Brain’s adult stem cells born early
Understanding their origin boosts chance of exploiting damage-repair candidates
Stem cells in the adult brain are born early in embryonic life, scientists report in the June 18 Cell. Understanding when and how these cells arise is a step toward designer cells that could be used to repopulate damaged brain areas.
Neural stem cells hold great promise for repairing brains because they are capable of continually producing new nerve cells, even in an adult brain. “We know that that they are there, but the question is, ‘How did they get there?’” says neuroscientist Chris Fasano of the Neural Stem Cell Institute in Rensselaer, N.Y. “This paper, for the first time, reports that journey.”
Researchers led by Arturo Alvarez-Buylla of the University of California, San Francisco identified neural stem cells’ birthdays in mouse brains with a compound called BrdU, which works its way into newly created cells. Most of these adult neural stem cells are born early in embryonic life — between embryonic day 13.5 and 15.5 and hang around into adulthood, the team found. “The embryonic brain is planning for the future,” by setting aside this population of cells, Alvarez-Buylla says.
Once these cells are created, they don’t seem to be actively dividing very much throughout a mouse’s life, the team found. “They sit for long times,” says study coauthor Luis Fuentealba, now at Neurona Therapeutics in San Francisco. The results suggest that these cells kick into gear and create new nerve cells only when needed, he says.

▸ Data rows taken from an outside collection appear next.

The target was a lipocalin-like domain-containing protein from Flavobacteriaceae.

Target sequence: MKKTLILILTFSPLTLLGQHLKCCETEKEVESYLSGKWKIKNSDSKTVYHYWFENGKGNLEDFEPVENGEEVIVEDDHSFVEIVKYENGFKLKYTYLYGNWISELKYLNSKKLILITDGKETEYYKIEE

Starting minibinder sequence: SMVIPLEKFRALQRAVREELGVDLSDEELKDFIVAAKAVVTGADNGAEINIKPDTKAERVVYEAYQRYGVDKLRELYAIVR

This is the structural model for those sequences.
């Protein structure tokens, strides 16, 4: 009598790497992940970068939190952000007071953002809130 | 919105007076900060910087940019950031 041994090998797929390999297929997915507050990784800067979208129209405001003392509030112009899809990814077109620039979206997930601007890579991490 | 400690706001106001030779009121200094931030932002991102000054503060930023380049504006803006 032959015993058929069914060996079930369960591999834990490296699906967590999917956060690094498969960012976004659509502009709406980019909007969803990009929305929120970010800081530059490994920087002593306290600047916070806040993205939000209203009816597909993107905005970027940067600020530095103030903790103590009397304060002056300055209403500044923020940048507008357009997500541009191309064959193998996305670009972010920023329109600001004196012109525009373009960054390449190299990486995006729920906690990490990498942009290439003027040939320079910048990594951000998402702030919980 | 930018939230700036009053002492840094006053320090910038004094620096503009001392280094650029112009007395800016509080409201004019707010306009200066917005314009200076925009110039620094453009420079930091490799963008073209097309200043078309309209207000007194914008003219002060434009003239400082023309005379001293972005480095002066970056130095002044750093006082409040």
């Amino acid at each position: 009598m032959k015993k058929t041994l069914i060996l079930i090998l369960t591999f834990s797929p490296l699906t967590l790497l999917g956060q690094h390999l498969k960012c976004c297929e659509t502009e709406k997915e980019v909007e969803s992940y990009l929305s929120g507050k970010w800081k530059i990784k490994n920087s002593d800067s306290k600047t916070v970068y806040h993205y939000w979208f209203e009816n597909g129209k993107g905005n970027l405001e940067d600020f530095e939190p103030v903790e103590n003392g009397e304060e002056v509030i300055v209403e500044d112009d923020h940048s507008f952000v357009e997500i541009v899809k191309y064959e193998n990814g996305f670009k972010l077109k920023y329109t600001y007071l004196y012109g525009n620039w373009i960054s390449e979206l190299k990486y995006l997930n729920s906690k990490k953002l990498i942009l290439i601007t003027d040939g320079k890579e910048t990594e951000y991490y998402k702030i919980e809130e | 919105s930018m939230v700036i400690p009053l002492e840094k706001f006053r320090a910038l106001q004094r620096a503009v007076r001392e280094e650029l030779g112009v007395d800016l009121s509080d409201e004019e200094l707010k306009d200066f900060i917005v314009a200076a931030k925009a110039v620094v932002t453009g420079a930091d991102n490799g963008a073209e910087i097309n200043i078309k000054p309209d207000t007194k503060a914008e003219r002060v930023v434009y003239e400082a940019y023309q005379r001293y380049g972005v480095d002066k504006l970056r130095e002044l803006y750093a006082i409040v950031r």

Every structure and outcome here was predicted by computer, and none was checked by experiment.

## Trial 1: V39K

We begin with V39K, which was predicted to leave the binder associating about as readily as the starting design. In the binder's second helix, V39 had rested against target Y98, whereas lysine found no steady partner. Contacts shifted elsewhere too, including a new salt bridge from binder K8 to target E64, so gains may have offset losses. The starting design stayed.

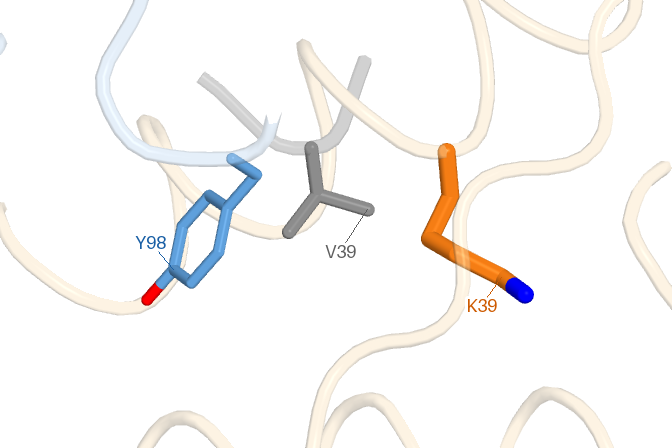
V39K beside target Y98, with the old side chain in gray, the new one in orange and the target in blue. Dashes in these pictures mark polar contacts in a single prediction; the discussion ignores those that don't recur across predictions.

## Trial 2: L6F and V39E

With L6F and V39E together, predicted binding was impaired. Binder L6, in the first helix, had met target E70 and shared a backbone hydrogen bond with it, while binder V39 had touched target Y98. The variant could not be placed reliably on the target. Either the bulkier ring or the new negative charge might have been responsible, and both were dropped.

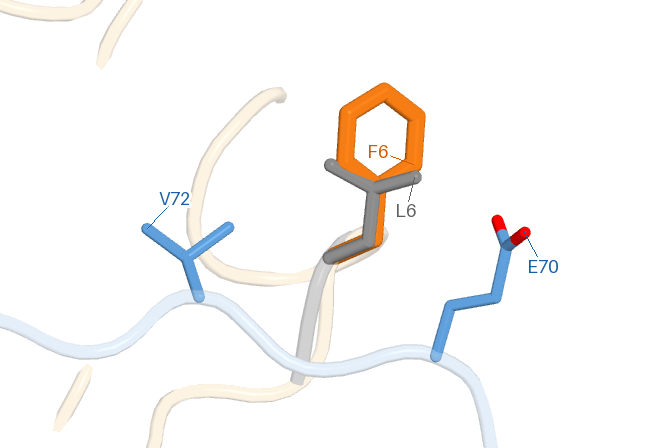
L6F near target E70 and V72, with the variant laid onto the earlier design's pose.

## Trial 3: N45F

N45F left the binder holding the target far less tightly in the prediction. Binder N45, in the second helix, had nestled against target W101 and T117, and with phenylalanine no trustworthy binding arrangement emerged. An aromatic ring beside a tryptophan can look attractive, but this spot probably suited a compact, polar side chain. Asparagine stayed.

The researchers also labeled these cells with unique “bar codes,” stretches of DNA letters that weave into the cells’ genetic material and get passed down to daughter cells. Like reunion T-shirts, these bar codes identify members of the same family. Early in development, adult neural stem cells shared parents with nerve cells in the cortex, the striatum and the septum, the researchers found.
That shared heritage “makes common sense,” Fasano says, since all cells in the body ultimately come from when a sperm meets an egg. The new study reveals some of the details of this common early ancestry.

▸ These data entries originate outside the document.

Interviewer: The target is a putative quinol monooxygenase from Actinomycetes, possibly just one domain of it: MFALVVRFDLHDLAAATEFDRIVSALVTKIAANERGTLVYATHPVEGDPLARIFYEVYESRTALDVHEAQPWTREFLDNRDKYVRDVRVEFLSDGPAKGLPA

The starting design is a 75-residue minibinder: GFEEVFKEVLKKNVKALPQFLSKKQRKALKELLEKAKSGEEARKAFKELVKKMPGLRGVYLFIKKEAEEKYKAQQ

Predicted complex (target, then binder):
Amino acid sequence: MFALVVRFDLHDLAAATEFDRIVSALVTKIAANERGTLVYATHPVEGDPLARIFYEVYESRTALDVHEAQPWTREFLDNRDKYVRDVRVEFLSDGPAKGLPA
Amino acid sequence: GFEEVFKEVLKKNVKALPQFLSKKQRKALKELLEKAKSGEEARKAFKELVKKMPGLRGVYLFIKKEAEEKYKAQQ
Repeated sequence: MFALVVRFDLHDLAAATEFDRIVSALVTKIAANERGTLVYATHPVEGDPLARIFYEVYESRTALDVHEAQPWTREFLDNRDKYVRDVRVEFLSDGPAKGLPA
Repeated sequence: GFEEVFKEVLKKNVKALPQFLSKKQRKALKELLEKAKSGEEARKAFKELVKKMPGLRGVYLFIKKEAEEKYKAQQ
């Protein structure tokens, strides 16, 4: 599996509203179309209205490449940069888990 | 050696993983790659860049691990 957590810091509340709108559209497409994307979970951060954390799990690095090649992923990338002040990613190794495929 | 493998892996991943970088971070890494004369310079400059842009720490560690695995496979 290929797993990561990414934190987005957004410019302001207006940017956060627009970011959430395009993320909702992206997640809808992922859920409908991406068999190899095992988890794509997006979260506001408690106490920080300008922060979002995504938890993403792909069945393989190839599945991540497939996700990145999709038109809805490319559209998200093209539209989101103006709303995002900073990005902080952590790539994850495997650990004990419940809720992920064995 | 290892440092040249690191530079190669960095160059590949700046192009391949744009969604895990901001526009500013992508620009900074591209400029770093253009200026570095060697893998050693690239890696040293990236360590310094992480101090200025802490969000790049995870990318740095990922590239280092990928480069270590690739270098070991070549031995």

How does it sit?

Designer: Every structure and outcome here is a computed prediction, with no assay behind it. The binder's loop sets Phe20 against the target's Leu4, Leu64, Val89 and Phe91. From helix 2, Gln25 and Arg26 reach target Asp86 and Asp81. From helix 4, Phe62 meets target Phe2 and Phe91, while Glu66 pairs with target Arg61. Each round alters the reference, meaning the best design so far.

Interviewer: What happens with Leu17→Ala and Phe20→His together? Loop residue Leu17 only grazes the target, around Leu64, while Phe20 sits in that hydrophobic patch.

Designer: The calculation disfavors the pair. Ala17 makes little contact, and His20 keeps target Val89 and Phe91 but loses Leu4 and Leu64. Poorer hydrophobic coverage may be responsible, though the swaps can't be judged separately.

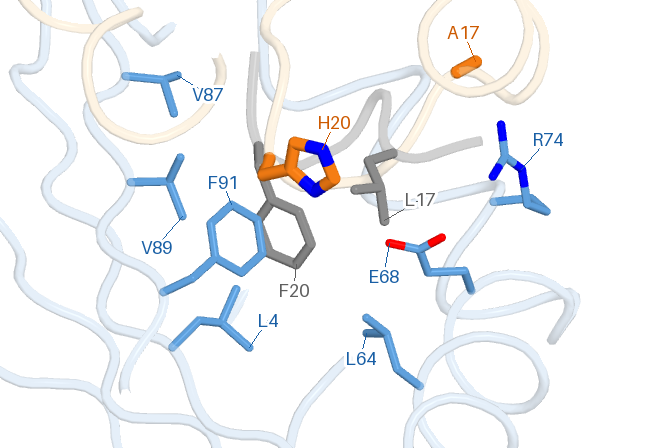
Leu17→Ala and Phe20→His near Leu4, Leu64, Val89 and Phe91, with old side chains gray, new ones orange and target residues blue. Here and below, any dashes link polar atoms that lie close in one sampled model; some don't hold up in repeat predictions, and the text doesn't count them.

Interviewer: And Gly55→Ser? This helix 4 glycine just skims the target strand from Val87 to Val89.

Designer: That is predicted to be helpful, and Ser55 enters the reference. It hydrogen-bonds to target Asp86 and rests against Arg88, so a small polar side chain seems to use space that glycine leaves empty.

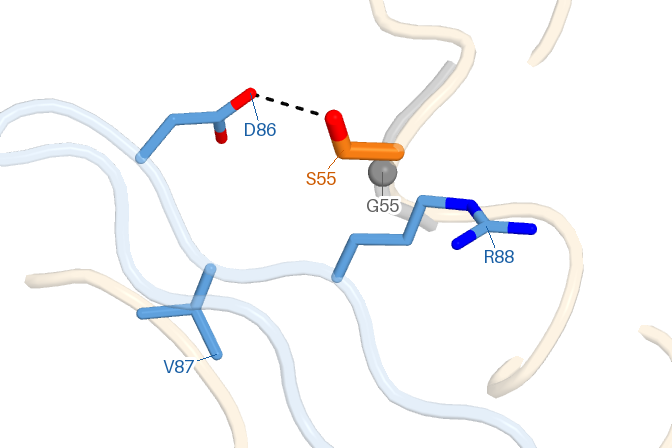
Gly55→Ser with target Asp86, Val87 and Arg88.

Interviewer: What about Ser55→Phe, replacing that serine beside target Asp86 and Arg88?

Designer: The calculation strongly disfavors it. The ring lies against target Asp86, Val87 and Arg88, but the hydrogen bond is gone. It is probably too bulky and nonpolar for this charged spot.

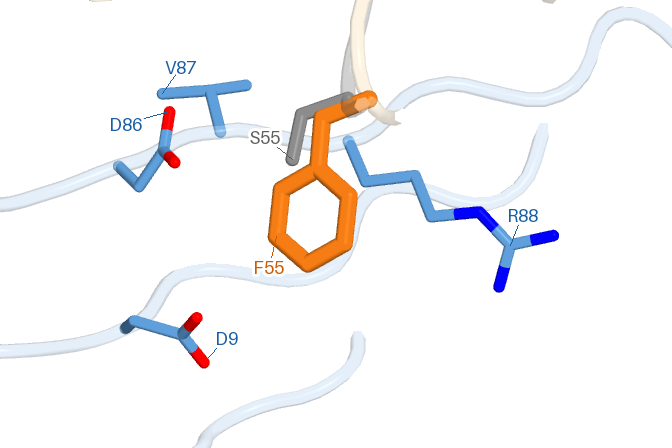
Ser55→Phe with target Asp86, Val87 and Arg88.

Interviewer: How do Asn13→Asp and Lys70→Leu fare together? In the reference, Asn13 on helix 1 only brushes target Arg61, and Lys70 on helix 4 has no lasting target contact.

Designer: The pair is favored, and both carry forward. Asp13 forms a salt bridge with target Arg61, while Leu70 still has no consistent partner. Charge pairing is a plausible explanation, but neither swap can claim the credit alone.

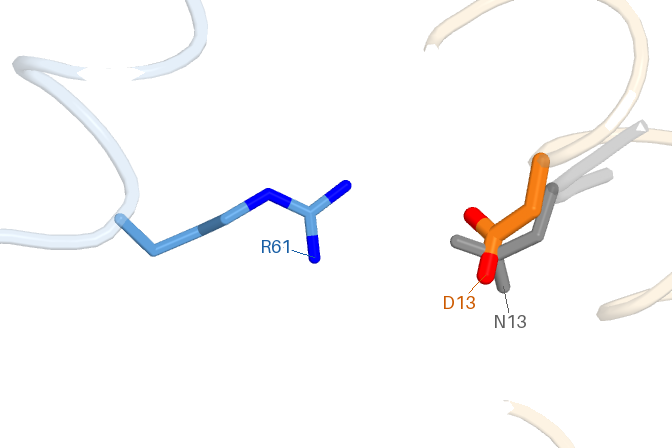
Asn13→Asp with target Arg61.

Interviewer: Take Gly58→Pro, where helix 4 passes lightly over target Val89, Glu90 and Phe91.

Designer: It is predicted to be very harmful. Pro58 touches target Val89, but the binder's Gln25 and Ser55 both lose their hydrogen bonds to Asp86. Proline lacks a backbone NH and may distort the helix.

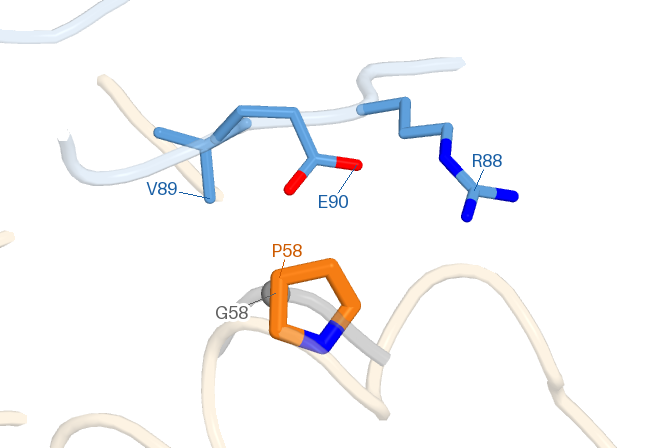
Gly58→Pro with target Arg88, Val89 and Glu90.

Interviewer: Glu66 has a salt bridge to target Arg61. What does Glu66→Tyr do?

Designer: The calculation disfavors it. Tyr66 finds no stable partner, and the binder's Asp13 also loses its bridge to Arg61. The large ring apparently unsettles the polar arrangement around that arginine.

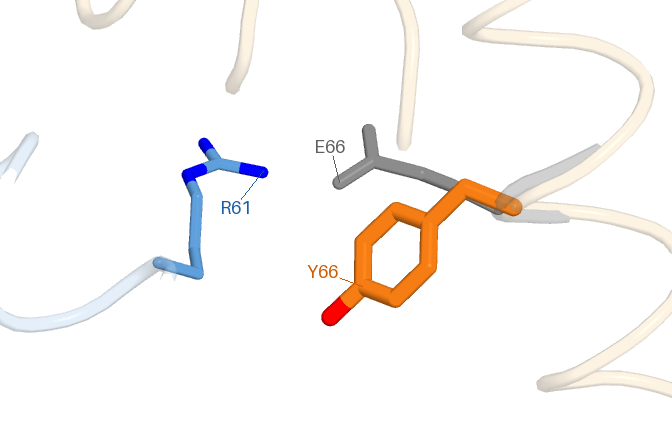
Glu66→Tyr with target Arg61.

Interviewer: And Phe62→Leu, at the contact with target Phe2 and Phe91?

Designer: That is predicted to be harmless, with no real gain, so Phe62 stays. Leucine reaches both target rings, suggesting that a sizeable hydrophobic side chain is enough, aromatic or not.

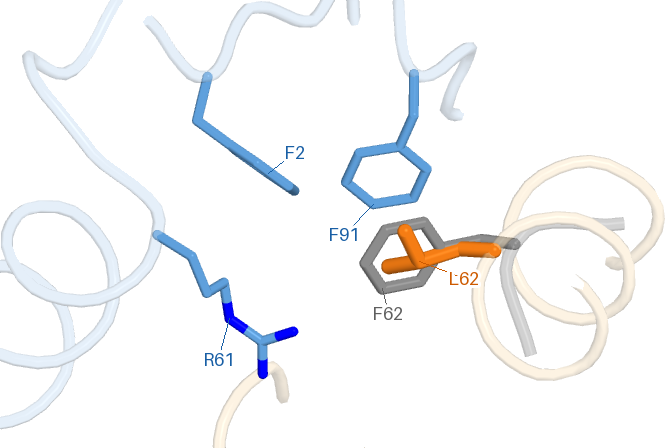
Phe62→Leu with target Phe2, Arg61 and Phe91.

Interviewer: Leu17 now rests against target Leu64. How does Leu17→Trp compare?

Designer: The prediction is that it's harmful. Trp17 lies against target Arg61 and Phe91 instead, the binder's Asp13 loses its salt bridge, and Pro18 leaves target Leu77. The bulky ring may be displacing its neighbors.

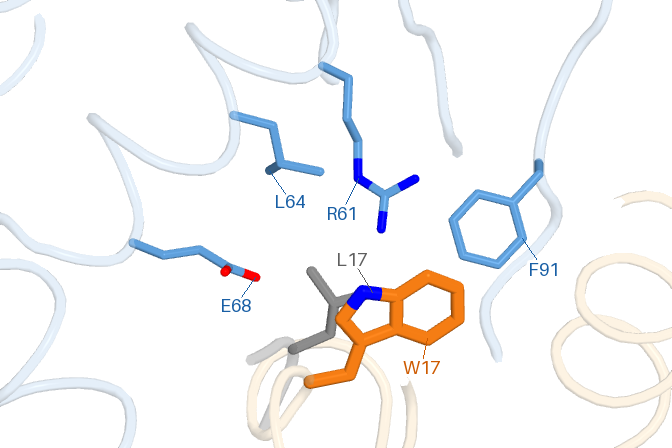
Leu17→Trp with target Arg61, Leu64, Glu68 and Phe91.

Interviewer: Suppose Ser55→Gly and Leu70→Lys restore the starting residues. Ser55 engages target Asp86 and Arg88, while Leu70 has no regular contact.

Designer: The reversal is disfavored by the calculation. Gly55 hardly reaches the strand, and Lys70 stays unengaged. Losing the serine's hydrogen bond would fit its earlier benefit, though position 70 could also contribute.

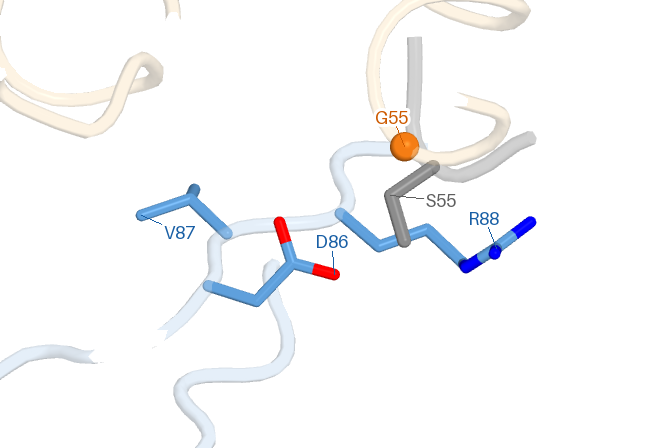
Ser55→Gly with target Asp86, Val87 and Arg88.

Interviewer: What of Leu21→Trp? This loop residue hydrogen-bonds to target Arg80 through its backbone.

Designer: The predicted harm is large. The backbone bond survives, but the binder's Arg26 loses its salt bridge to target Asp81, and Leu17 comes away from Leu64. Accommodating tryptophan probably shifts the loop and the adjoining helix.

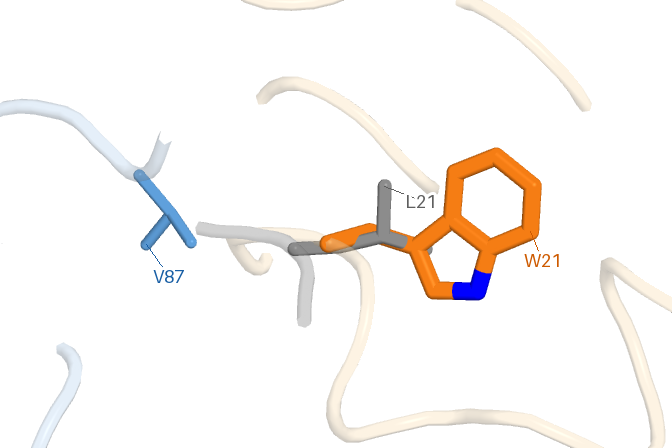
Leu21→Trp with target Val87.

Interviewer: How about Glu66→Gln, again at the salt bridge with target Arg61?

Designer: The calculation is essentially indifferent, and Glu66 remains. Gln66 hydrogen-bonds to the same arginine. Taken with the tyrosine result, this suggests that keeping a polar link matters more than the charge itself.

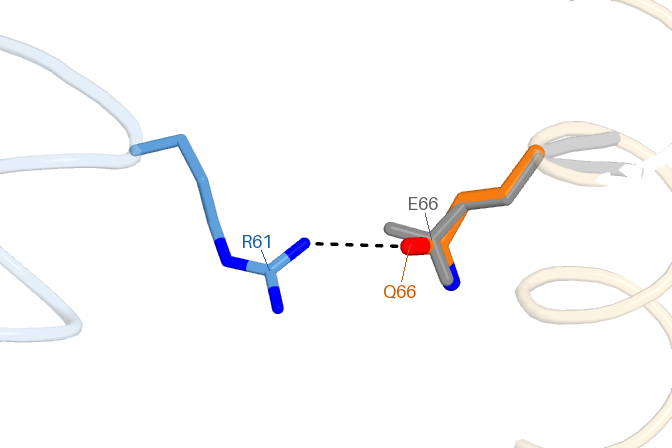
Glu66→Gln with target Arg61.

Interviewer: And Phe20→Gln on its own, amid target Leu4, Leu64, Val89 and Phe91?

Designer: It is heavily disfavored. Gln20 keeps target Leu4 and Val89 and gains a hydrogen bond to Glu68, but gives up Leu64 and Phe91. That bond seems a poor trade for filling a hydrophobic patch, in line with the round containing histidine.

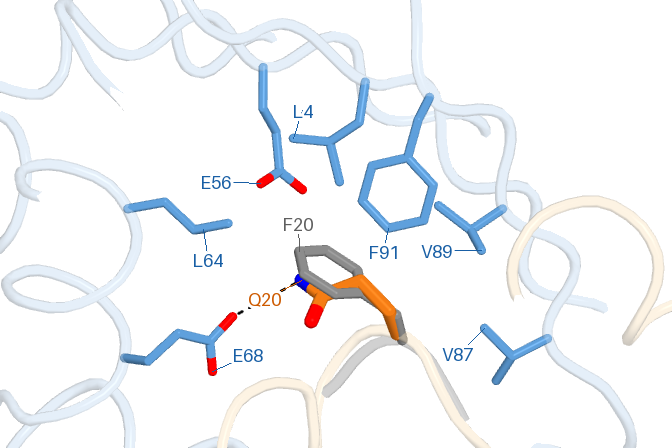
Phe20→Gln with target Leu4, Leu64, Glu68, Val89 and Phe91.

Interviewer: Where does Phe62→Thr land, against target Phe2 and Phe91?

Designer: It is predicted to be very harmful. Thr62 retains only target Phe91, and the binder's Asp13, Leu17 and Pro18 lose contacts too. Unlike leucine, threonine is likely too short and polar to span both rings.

The embryonic development of mice and people are thought to be similar, Fuentealba says, suggesting that these neural stem cells may be set aside early on in people, too.
Now that scientists better understand when these cells are born, the next question is how, Fuentealba says. If scientists can figure out the particular signals that coax embryonic cells to produce certain kinds of brain cells, including these adult stem cells, then they could raise specially designed nerve cells to help repair the brain in certain cases. Specialized nerve cells could help replenish the depleted brain areas that cause Parkinson’s disease, for instance.